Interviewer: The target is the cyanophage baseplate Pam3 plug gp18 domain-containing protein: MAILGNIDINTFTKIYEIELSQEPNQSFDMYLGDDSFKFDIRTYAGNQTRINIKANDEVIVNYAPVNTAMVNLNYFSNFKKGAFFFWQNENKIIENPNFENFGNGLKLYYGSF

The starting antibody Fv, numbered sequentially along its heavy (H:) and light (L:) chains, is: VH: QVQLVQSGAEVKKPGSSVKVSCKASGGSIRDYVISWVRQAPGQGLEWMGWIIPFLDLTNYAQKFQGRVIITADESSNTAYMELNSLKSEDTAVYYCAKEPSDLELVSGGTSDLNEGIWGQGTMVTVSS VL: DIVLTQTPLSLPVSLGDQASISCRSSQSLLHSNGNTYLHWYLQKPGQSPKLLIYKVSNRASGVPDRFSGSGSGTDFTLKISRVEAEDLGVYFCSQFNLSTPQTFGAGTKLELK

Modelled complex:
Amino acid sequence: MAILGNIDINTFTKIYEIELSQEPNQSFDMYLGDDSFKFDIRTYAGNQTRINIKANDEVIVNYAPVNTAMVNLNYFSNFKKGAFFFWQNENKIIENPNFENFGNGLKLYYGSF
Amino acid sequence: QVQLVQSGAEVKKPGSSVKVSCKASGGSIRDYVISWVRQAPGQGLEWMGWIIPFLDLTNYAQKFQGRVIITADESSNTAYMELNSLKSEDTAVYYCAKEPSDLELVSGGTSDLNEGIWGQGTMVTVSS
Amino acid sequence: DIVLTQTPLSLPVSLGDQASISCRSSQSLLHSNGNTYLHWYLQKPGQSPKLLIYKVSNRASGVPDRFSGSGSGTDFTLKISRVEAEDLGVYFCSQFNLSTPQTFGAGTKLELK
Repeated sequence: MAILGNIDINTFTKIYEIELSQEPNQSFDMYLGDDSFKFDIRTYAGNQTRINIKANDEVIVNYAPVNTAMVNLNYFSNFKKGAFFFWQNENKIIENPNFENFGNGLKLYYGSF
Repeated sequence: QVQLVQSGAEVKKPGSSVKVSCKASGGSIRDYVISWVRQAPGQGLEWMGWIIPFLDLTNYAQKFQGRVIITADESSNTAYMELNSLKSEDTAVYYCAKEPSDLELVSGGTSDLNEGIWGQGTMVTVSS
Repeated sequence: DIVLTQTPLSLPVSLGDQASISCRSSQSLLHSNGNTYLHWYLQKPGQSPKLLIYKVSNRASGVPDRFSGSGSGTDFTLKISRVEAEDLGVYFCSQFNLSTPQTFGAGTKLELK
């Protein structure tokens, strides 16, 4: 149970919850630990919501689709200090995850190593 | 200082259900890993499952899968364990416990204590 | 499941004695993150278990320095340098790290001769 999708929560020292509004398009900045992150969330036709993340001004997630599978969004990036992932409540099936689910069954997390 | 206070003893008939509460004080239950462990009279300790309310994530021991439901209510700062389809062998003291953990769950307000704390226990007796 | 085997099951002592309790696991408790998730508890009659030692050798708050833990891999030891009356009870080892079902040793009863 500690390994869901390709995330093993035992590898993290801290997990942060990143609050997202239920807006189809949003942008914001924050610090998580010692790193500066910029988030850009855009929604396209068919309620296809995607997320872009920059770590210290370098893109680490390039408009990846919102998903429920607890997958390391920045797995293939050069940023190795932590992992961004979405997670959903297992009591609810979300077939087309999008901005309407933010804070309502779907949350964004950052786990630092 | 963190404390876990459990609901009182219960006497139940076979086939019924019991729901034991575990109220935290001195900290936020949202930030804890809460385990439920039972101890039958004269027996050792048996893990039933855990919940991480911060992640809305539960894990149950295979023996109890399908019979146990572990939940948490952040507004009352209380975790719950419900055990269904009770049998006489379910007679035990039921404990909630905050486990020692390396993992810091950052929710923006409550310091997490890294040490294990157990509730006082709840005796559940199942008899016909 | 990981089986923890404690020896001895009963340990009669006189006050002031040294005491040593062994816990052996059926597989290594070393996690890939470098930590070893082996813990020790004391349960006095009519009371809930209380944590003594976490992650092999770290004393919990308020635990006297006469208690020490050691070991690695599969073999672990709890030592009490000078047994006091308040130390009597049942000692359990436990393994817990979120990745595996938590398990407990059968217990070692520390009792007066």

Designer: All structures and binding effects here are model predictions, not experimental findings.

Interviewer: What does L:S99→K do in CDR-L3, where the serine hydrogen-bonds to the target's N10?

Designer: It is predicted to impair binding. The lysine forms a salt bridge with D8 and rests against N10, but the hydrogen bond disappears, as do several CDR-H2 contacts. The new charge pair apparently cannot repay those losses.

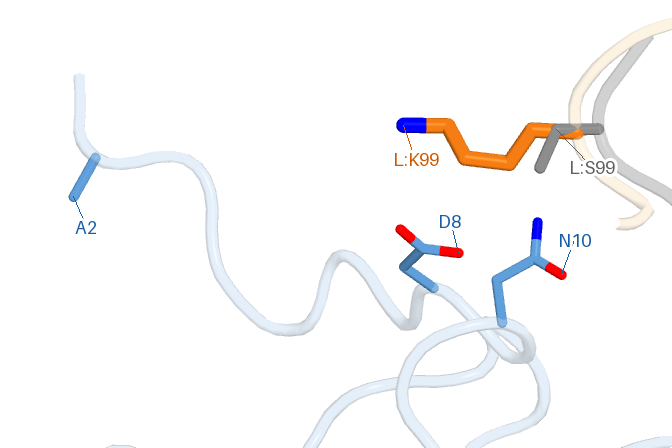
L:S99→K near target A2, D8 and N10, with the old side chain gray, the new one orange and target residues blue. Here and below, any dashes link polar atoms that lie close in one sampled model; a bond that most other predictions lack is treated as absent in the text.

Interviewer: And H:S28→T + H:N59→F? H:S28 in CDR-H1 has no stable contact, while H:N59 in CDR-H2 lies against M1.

┄┄┄┄┄┄

- **Problem description**:
Could you find every line in the records above that contains the word "binding" and copy it?

- **Answer to this exercise**:
Designer: All structures and binding effects here are model predictions, not experimental findings.
Designer: It is predicted to impair binding. The lysine forms a salt bridge with D8 and rests against N10, but the hydrogen bond disappears, as do several CDR-H2 contacts. The new charge pair apparently cannot repay those losses.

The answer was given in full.